* Material provided:

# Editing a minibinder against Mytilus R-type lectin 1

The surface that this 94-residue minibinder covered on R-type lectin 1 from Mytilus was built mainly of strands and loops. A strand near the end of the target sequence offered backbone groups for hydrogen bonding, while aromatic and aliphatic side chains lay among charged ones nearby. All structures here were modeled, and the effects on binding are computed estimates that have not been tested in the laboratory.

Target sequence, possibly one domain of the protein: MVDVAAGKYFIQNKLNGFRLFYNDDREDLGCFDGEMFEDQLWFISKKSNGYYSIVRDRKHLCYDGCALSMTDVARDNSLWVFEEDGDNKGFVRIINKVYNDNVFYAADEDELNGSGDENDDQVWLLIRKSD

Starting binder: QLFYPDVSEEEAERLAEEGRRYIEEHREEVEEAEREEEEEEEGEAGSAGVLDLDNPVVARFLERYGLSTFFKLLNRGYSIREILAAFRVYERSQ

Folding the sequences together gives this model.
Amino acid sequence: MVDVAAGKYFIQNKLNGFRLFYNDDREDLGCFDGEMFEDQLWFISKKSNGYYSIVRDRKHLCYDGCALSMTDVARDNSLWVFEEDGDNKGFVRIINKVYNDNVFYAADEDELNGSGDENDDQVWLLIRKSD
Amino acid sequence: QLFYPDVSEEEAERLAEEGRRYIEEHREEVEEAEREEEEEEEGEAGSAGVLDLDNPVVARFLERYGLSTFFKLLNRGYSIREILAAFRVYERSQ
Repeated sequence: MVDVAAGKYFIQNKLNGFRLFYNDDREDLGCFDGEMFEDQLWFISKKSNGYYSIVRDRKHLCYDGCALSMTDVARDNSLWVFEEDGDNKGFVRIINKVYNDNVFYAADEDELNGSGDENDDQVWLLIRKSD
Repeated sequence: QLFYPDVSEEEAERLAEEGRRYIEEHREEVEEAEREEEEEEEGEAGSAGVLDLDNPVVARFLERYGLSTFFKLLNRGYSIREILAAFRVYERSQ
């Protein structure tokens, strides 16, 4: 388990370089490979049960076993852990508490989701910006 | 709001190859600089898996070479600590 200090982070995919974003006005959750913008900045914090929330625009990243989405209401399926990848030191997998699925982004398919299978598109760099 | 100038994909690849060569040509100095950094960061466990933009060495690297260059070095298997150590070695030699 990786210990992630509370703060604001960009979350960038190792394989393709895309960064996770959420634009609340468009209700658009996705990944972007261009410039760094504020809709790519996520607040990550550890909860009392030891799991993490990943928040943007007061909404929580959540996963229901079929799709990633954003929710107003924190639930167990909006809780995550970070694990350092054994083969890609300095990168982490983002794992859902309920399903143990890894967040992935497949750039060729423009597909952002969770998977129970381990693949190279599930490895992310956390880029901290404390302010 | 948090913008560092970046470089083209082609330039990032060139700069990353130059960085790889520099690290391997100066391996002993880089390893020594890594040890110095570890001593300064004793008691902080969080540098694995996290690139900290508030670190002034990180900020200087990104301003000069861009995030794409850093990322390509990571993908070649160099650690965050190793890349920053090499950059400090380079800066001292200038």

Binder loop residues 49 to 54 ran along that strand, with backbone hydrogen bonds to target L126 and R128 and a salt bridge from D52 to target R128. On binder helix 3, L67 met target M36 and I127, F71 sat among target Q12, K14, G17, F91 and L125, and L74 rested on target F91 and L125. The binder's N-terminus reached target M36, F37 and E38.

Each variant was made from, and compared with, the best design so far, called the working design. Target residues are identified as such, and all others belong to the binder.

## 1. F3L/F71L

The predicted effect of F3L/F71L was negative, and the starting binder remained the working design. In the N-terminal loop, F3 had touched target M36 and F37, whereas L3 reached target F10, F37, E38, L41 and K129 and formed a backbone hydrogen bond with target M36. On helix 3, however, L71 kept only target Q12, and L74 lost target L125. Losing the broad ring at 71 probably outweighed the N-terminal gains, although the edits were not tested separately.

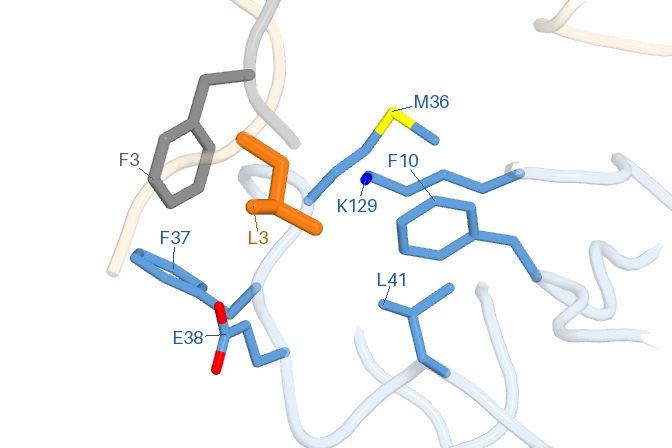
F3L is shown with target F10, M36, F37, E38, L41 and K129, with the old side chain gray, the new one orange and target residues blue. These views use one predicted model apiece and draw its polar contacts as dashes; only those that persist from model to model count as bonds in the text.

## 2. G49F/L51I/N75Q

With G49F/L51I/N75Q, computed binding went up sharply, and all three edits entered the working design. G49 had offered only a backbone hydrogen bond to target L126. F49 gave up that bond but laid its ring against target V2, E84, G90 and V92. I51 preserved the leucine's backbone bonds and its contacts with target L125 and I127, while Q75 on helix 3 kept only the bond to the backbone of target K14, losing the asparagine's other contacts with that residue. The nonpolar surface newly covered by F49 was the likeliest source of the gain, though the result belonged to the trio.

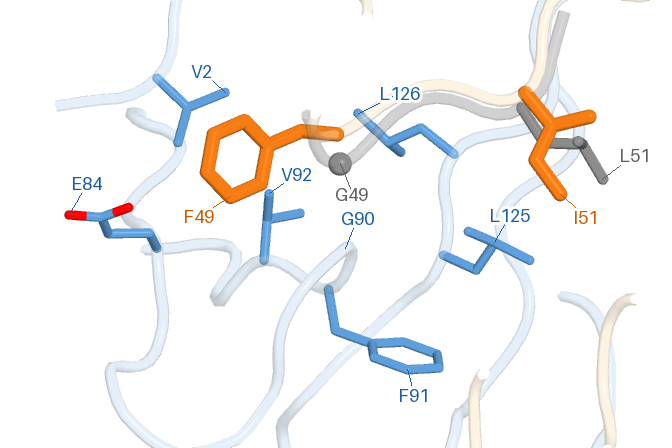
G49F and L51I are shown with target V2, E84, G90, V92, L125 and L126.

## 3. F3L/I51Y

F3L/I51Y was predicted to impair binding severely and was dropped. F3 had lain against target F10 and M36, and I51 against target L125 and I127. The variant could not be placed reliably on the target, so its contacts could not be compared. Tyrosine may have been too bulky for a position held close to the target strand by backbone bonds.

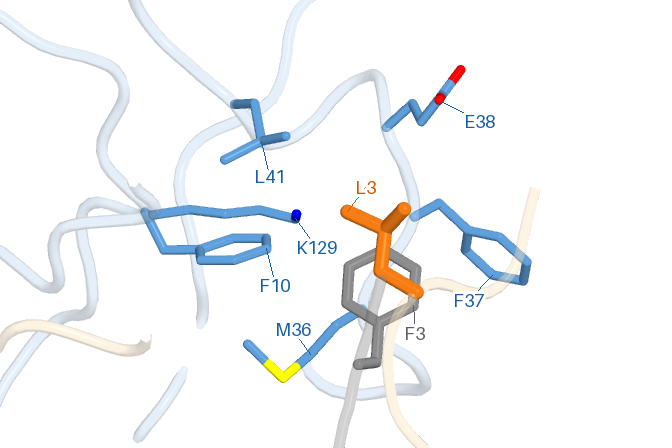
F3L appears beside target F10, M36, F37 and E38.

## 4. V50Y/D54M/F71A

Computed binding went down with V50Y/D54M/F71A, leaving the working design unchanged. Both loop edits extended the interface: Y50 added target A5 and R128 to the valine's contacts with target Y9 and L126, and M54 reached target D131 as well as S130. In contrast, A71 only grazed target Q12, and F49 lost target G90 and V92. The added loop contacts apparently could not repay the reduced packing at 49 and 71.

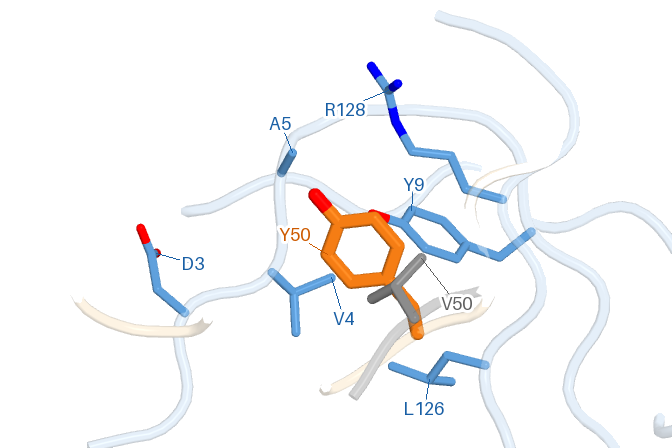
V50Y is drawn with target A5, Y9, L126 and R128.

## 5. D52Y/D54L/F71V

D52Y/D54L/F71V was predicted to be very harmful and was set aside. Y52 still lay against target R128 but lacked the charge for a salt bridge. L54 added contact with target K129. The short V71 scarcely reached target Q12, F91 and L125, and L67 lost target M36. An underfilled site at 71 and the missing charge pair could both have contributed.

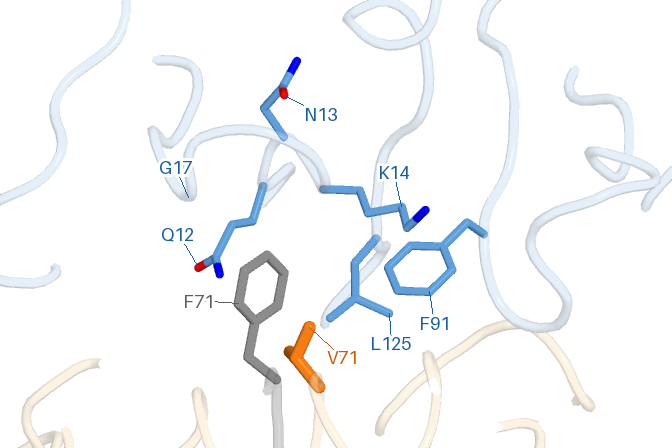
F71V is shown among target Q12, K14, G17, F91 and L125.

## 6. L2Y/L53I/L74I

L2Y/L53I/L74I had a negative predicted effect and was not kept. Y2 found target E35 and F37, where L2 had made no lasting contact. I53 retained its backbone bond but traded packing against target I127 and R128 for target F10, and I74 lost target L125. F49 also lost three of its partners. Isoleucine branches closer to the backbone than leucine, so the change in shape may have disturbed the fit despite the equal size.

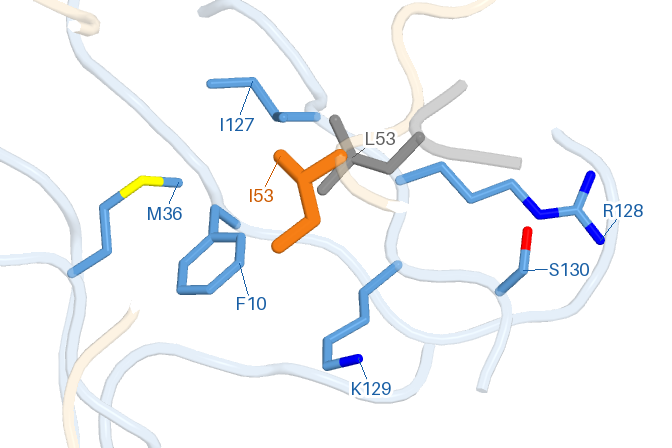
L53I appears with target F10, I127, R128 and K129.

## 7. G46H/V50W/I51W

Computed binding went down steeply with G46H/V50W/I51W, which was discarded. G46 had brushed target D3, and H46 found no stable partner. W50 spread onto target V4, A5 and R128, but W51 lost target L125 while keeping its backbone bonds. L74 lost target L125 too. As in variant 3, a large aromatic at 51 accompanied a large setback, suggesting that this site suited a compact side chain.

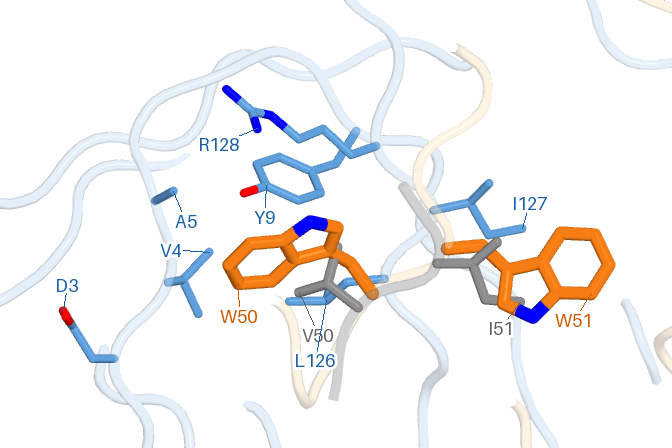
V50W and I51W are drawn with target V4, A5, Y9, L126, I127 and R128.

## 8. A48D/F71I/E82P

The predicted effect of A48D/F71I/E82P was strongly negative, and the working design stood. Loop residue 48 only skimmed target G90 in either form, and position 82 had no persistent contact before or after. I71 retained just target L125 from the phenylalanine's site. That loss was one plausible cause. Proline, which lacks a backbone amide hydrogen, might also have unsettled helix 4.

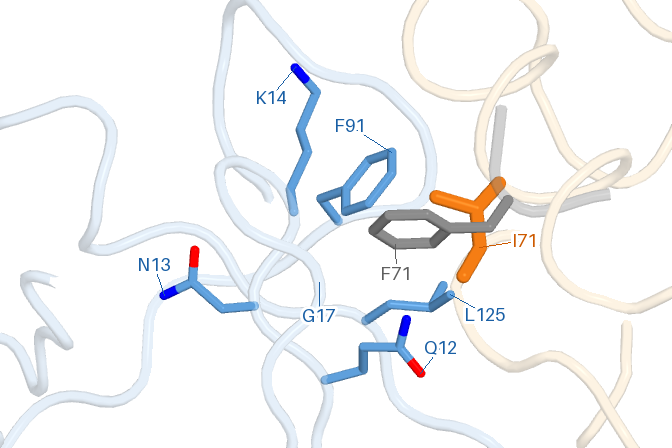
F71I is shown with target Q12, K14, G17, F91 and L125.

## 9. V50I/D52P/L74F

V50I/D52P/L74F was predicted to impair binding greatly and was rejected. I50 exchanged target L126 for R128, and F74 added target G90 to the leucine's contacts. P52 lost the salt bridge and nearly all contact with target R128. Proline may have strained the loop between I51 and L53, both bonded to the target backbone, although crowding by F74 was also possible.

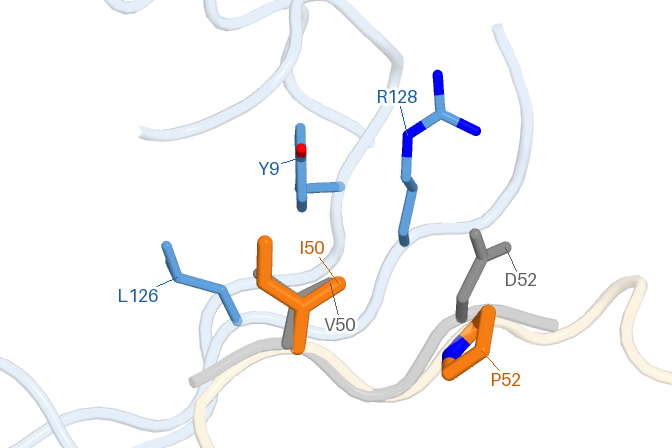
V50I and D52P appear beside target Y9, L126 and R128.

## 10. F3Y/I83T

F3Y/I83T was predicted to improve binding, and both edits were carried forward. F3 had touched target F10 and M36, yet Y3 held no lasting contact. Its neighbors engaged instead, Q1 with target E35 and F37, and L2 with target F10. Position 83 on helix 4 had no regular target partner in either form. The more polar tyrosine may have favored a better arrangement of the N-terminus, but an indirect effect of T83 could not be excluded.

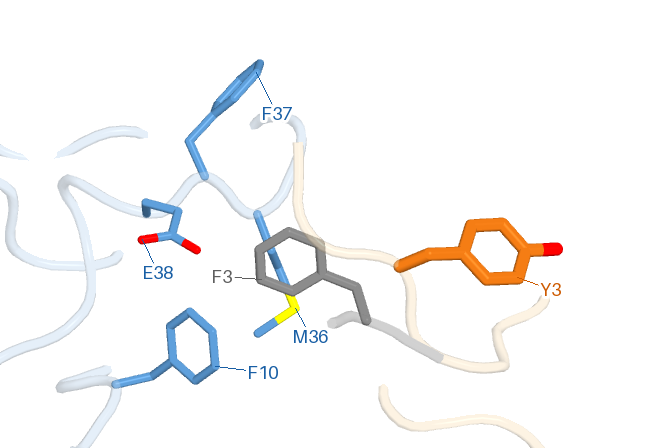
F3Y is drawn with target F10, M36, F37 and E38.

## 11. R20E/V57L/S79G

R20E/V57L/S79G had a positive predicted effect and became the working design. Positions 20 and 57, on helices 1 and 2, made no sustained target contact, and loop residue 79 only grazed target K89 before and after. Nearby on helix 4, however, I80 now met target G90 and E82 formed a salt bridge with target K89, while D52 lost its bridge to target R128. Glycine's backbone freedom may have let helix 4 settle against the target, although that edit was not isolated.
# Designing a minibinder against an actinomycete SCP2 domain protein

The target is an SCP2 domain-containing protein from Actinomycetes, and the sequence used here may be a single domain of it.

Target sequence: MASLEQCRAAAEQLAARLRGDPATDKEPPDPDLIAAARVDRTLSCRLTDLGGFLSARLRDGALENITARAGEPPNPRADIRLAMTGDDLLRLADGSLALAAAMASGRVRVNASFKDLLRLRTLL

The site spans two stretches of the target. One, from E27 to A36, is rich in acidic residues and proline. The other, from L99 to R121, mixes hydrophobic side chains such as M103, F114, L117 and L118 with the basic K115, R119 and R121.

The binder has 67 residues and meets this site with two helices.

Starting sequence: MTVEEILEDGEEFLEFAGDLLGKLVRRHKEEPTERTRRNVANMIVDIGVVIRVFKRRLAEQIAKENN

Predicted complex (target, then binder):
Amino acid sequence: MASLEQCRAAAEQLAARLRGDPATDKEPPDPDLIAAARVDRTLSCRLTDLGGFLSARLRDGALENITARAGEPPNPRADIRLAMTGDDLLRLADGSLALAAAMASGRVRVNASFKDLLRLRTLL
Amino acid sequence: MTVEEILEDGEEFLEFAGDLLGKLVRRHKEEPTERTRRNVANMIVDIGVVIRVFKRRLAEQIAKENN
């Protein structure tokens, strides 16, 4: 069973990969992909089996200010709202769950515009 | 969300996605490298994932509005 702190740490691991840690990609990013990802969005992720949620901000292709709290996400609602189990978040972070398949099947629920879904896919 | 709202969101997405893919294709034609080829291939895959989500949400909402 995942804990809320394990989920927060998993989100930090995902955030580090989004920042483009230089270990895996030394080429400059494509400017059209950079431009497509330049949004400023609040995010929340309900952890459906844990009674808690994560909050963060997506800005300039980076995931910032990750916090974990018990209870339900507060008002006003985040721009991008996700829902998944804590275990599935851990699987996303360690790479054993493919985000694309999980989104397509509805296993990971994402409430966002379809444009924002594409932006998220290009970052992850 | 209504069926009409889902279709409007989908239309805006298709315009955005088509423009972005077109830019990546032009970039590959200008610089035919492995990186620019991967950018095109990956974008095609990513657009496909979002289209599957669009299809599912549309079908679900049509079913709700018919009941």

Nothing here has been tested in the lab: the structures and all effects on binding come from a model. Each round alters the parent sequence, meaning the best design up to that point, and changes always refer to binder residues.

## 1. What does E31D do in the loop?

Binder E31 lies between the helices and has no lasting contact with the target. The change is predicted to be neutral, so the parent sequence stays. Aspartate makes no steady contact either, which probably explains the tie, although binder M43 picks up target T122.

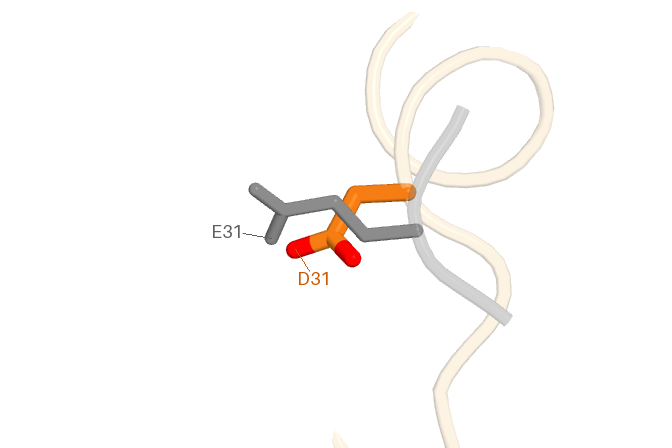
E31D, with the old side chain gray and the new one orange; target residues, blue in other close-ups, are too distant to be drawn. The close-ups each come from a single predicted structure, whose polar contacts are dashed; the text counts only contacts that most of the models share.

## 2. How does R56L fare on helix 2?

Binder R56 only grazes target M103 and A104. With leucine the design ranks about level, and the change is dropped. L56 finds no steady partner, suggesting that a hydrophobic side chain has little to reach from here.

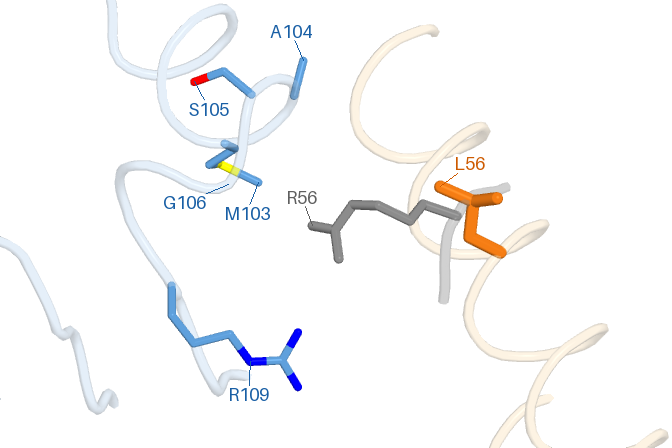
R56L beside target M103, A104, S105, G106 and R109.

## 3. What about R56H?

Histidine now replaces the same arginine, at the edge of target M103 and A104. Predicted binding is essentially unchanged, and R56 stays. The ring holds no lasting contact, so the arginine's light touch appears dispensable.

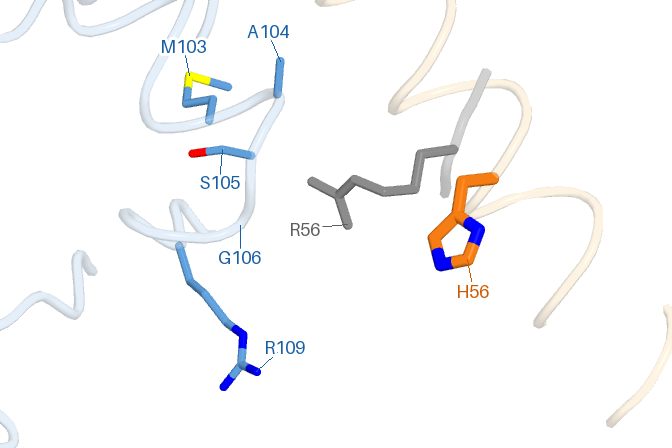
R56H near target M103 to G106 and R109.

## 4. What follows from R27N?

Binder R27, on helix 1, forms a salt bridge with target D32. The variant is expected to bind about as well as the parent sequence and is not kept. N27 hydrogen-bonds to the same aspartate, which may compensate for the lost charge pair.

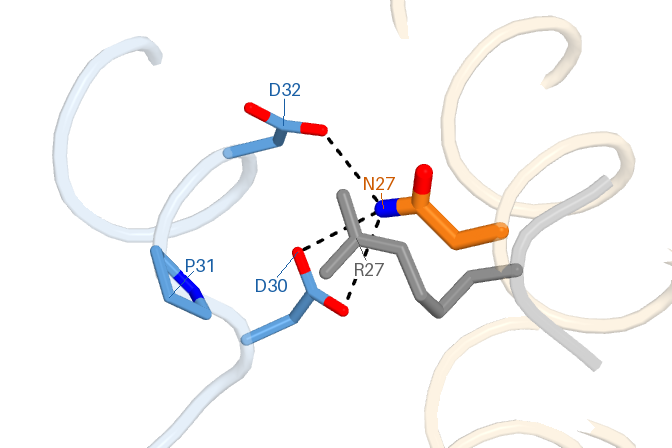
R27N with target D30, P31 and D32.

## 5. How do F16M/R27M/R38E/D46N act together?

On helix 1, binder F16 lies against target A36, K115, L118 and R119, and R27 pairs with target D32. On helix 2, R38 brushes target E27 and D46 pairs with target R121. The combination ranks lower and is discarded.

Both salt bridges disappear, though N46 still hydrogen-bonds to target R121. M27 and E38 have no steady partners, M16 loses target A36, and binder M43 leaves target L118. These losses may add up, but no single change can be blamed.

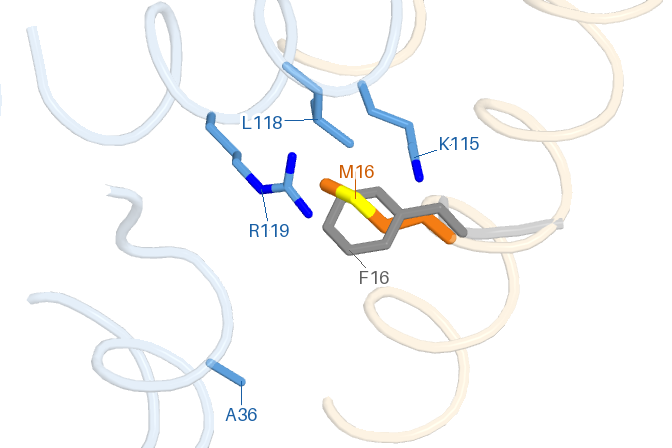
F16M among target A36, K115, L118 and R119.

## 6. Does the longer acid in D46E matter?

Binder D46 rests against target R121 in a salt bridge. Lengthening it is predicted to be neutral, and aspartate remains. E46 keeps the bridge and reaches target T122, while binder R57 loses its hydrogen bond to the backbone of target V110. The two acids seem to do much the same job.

* Instructions for the task:
Which lines above hold the word "orange"? Copy each of them.

* Solution:
F3L is shown with target F10, M36, F37, E38, L41 and K129, with the old side chain gray, the new one orange and target residues blue. These views use one predicted model apiece and draw its polar contacts as dashes; only those that persist from model to model count as bonds in the text.
E31D, with the old side chain gray and the new one orange; target residues, blue in other close-ups, are too distant to be drawn. The close-ups each come from a single predicted structure, whose polar contacts are dashed; the text counts only contacts that most of the models share.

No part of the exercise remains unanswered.